Drones: Unpiloted composite vehicles head out to sea
Although the term drone for the most part has been synonymous with machines built to fly, sailboat drones designed and built by Saildrone (Alameda, CA, US) are poised to replace for expensive (and manned) research ships and stationary buoy systems that now gather marine data.
Although the term drone for the most part has been synonymous with unmanned aerial vehicle (UAV) — that is, machines built to fly — the concept is being freshly applied to craft designed with the help of advanced composite materials to operate autonomously or semi-autonomously in marine and terrestrial environments as well.
A case in point are the sailboat drones designed and built by Saildrone (Alameda, CA, US), a marine robotics company founded in 2012. The company has built a fleet of about 20 of the semi-autonomous craft. They are intended as replacements for expensive (and manned) research ships and stationary buoy systems now deployed around the globe to gather data on everything from weather to fishery populations.
The sailboat drones are equipped with an array of instruments, including sonar and other sensors, for measuring water temperature, wave height, salinity and carbon dioxide levels. An onboard computer stores and transmits data and also steers the craft via a GPS downlink. Thirty watts of power are supplied by lithium-ion batteries, which are charged by solar panels installed in the 4.6m tall sail, manufactured in-house by Saildrone from carbon fiber composite skins, using an unspecified process. The boat’s other composite components include a carbon fiber mast, boom and tabbed tail fin — the latter, a sort of unmanned, above-water rudder, responsible for keeping the ship trim to the wind at all times.

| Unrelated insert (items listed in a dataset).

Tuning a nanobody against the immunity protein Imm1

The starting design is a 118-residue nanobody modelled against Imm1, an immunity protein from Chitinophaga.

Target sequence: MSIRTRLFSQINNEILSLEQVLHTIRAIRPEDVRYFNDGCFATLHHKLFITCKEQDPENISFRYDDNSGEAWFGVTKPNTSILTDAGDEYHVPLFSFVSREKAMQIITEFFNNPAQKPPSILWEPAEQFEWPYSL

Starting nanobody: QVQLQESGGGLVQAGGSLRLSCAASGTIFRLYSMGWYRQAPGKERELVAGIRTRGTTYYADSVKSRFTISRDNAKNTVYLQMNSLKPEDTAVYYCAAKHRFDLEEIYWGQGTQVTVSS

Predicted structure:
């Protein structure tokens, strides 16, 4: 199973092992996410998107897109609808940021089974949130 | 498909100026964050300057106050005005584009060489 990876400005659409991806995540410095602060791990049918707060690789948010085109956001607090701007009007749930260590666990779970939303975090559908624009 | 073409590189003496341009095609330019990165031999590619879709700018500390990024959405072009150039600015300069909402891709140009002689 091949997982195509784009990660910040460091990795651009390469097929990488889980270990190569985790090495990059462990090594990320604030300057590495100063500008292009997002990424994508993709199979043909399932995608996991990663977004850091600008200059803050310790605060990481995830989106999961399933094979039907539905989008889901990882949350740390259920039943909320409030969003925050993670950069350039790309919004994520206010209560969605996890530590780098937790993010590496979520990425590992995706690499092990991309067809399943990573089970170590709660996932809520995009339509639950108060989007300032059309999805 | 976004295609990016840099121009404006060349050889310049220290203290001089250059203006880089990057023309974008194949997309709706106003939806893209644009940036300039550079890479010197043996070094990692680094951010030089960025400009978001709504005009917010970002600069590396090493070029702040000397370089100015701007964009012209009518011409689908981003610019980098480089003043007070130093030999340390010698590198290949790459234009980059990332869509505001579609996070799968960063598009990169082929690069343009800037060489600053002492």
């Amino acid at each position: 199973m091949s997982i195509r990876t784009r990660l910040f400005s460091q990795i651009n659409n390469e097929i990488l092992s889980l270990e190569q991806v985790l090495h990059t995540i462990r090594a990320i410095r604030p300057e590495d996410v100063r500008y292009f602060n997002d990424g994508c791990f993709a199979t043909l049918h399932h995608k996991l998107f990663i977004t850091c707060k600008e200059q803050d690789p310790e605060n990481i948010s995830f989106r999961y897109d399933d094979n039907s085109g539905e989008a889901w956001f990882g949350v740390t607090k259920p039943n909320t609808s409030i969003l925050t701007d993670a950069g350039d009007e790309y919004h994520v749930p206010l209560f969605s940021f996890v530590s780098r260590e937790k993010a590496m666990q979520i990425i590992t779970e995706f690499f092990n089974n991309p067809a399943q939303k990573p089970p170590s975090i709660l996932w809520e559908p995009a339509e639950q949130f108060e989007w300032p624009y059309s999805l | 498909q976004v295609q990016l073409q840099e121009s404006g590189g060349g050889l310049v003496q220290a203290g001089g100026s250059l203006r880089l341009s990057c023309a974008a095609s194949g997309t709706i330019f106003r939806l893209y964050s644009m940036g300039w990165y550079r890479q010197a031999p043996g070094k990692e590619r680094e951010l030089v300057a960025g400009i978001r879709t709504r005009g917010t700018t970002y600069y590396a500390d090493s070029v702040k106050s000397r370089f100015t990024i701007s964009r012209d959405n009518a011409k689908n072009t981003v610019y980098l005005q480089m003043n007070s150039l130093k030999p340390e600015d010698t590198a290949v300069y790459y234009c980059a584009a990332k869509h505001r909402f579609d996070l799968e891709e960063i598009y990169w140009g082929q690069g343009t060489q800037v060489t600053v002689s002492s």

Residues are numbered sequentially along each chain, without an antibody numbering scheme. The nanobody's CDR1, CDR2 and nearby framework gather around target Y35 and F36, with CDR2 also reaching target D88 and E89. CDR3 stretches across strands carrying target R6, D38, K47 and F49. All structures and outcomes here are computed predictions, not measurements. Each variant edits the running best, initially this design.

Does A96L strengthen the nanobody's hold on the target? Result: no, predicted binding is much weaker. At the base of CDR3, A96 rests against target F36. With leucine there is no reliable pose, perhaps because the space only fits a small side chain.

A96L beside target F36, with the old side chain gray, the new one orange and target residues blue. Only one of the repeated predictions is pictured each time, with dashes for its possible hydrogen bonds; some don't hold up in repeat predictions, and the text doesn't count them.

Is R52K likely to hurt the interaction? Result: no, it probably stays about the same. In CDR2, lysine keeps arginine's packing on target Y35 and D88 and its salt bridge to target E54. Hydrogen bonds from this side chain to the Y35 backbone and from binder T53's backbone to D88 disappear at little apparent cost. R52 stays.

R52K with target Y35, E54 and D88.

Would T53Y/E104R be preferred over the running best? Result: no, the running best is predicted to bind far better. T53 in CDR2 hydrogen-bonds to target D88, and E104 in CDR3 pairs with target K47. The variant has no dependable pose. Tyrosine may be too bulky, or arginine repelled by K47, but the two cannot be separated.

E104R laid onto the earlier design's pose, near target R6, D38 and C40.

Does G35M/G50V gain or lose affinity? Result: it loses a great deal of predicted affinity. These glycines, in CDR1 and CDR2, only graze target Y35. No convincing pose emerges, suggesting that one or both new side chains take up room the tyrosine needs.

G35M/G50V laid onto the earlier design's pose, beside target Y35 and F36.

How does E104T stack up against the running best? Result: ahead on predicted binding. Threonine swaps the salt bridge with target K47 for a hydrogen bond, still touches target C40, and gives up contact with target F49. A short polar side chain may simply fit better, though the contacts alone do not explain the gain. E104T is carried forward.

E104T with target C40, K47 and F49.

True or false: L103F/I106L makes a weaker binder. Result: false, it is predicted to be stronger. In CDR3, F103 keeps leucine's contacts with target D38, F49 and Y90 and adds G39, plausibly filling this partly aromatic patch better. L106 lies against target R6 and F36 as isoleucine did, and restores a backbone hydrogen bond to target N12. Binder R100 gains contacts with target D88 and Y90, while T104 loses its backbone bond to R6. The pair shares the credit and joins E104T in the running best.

Saildrone fabricates parts from a variety of stock and custom tubing manufactured by a West Coast supplier. That supplier reportedly uses roll-wrapped prepreg and a toughened epoxy, supplied by Mitsubishi Chemical Carbon Fiber and Composites (Irvine, CA, US). Ordinarily, the tubes are oven-cured on a metal mandrel.
Recently, two of the 7m-long, 0.5-MT drones completed the longest voyage to date, returning to San Francisco Bay after an 8-month, 7,000-km round trip to the equatorial Pacific. The mission’s directive, conducted in collaboration with the National Oceanic and Atmospheric Admin. (NOAA, Boulder, CO, US), was to take temperature and other measurements of the currents associated with the climate-disrupting system known in North America as El Niño. For the past 40 years, these measurements have been provided by a NOOA-maintained grid of buoys moored to the Pacific sea floor, called the Tropical Atmosphere Ocean (TAO) array. In recent years, however, the TAO array has degraded due to marine growth and destruction wreaked by fishing trawlers. It is expected that the mobile saildrones will be able to provide more readings, over a wider range, with greater accuracy than the aging buoy system.